_WHAT YOU ARE ASKED TO DO_
Scan the records below for the line with "Structure prediction before" and the line with "structure tokens, strides". Repeat those two lines and every line between them exactly, and nothing else.

Content starts

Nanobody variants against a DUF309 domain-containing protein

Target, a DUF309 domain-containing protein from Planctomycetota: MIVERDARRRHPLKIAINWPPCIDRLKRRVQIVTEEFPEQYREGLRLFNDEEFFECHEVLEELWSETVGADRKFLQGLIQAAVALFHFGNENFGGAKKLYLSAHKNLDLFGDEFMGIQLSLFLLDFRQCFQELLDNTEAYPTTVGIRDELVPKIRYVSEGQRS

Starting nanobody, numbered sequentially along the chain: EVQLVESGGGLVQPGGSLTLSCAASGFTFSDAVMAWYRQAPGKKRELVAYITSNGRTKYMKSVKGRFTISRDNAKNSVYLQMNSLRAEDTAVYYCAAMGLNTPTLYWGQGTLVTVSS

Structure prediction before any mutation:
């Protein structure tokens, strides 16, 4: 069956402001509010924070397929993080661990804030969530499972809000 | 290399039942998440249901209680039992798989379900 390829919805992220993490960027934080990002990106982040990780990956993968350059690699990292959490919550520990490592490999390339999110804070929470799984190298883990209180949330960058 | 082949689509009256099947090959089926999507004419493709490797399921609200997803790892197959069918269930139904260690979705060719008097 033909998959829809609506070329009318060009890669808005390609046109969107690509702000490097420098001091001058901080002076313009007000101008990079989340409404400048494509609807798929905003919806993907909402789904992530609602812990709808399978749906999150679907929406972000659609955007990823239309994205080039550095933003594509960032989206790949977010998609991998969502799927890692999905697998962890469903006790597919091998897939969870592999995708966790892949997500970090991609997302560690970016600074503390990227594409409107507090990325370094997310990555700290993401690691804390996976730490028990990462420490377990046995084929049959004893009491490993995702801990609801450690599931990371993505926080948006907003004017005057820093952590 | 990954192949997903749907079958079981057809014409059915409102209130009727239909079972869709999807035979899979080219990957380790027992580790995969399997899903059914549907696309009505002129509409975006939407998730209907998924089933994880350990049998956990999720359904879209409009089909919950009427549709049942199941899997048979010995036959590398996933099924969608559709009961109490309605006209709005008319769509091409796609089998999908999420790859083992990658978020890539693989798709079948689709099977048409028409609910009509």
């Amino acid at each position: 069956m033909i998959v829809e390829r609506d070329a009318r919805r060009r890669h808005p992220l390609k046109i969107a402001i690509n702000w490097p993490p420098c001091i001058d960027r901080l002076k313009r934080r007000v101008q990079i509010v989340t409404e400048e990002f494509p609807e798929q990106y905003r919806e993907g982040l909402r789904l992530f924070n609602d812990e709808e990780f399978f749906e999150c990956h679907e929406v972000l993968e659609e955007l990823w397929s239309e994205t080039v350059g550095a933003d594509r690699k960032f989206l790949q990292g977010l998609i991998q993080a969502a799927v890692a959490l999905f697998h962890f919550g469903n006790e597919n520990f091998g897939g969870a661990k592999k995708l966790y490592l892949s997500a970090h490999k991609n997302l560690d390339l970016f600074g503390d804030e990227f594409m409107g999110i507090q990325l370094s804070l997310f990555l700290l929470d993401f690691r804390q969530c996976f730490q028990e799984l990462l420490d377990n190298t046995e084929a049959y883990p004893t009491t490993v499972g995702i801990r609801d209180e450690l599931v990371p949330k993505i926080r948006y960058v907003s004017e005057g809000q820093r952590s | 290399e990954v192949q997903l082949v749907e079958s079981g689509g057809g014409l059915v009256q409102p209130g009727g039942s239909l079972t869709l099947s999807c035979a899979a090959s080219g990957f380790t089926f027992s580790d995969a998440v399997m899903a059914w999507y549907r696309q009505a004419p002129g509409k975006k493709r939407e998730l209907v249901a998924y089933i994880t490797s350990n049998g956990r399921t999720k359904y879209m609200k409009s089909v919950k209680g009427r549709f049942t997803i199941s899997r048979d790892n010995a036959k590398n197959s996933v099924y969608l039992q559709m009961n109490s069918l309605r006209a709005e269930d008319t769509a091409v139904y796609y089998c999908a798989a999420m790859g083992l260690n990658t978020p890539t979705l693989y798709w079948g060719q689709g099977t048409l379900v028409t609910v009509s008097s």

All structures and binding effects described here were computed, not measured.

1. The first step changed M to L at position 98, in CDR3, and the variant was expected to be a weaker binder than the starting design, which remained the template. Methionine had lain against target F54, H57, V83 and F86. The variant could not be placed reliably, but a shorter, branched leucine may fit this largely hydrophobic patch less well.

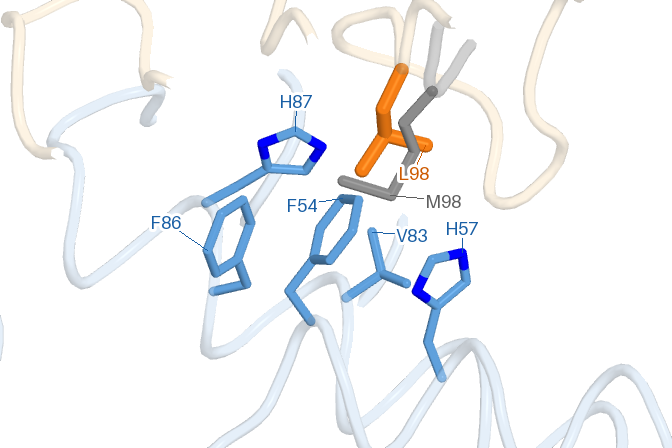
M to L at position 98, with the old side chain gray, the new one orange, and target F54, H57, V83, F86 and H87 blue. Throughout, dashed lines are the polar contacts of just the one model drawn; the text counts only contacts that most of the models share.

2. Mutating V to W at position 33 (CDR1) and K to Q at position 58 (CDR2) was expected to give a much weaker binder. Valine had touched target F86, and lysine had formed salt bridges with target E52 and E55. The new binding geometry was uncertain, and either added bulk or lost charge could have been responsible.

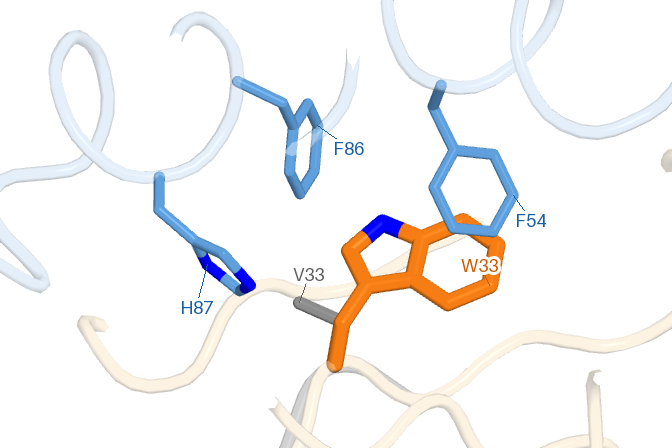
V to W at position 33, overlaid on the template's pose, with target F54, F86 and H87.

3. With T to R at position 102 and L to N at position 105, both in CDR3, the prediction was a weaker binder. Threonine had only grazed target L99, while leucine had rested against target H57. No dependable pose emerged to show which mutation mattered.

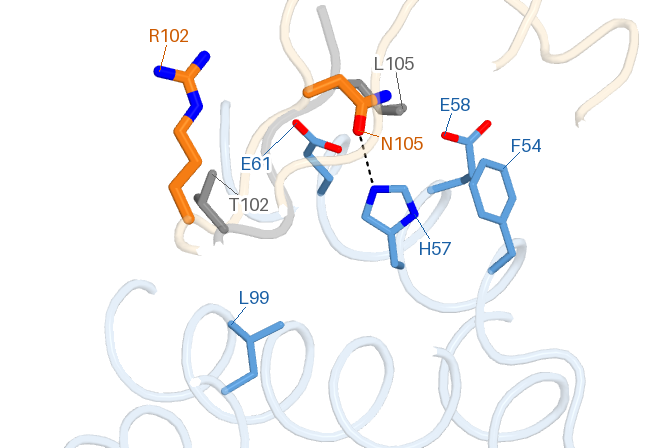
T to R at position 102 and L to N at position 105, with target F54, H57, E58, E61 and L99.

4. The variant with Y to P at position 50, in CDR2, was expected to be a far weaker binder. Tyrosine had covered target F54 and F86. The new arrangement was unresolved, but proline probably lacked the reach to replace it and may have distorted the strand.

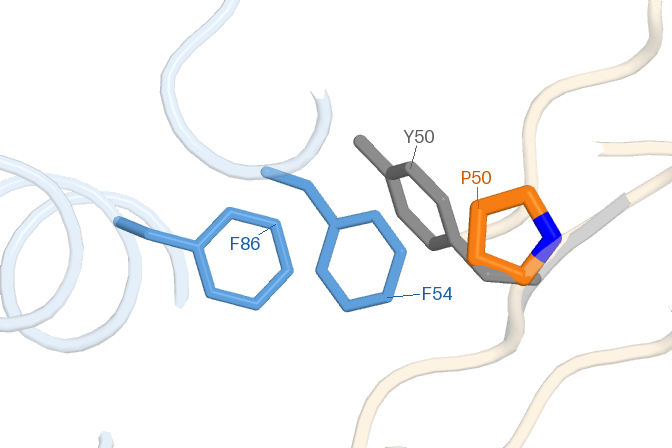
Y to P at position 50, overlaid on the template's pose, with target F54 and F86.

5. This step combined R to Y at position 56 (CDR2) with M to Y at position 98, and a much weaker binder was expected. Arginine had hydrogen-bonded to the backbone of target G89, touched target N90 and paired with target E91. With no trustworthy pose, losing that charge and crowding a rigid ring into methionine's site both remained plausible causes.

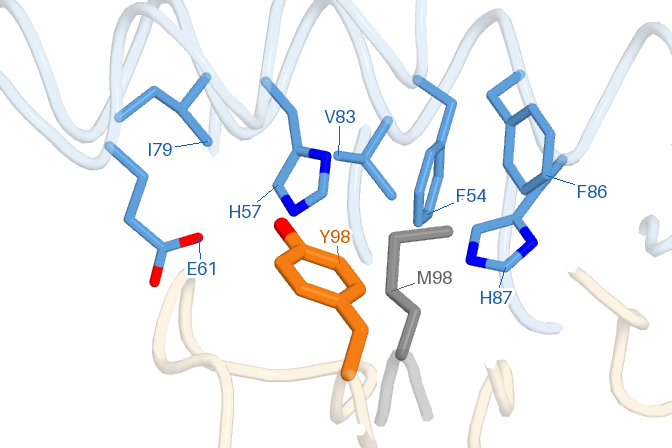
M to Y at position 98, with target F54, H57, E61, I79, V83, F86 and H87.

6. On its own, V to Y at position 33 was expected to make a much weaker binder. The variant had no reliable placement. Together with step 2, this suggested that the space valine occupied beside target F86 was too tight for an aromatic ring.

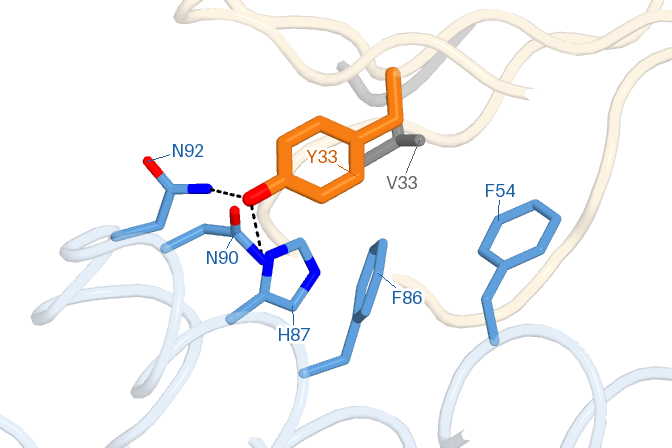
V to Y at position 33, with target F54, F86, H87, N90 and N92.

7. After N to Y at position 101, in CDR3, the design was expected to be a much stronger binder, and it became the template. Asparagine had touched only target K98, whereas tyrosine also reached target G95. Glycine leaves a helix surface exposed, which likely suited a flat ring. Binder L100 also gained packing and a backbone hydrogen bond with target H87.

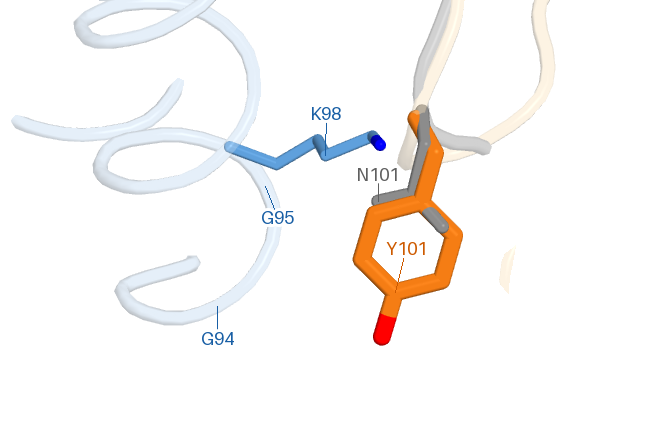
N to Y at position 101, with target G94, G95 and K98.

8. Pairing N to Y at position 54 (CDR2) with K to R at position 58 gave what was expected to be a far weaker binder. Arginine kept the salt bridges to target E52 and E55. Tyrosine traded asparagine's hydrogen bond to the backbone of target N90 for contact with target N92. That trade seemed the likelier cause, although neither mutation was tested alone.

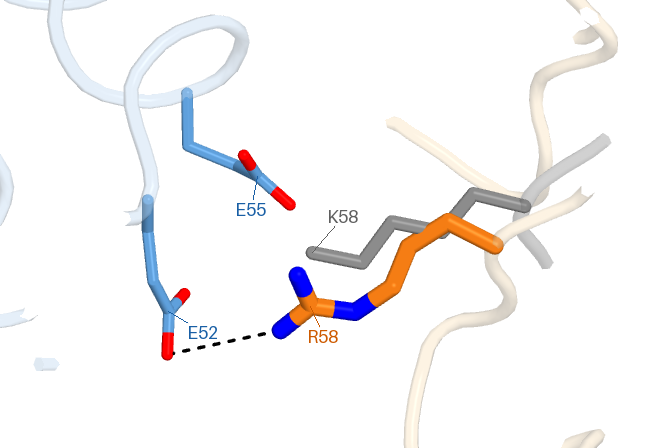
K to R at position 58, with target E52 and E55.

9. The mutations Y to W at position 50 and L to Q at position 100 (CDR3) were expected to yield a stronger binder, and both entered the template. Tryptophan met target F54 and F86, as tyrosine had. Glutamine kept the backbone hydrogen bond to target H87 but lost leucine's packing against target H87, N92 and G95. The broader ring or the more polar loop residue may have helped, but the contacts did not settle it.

Content ends

_SOLUTION_
Structure prediction before any mutation:
């Protein structure tokens, strides 16, 4: 069956402001509010924070397929993080661990804030969530499972809000 | 290399039942998440249901209680039992798989379900 390829919805992220993490960027934080990002990106982040990780990956993968350059690699990292959490919550520990490592490999390339999110804070929470799984190298883990209180949330960058 | 082949689509009256099947090959089926999507004419493709490797399921609200997803790892197959069918269930139904260690979705060719008097 033909998959829809609506070329009318060009890669808005390609046109969107690509702000490097420098001091001058901080002076313009007000101008990079989340409404400048494509609807798929905003919806993907909402789904992530609602812990709808399978749906999150679907929406972000659609955007990823239309994205080039550095933003594509960032989206790949977010998609991998969502799927890692999905697998962890469903006790597919091998897939969870592999995708966790892949997500970090991609997302560690970016600074503390990227594409409107507090990325370094997310990555700290993401690691804390996976730490028990990462420490377990046995084929049959004893009491490993995702801990609801450690599931990371993505926080948006907003004017005057820093952590 | 990954192949997903749907079958079981057809014409059915409102209130009727239909079972869709999807035979899979080219990957380790027992580790995969399997899903059914549907696309009505002129509409975006939407998730209907998924089933994880350990049998956990999720359904879209409009089909919950009427549709049942199941899997048979010995036959590398996933099924969608559709009961109490309605006209709005008319769509091409796609089998999908999420790859083992990658978020890539693989798709079948689709099977048409028409609910009509």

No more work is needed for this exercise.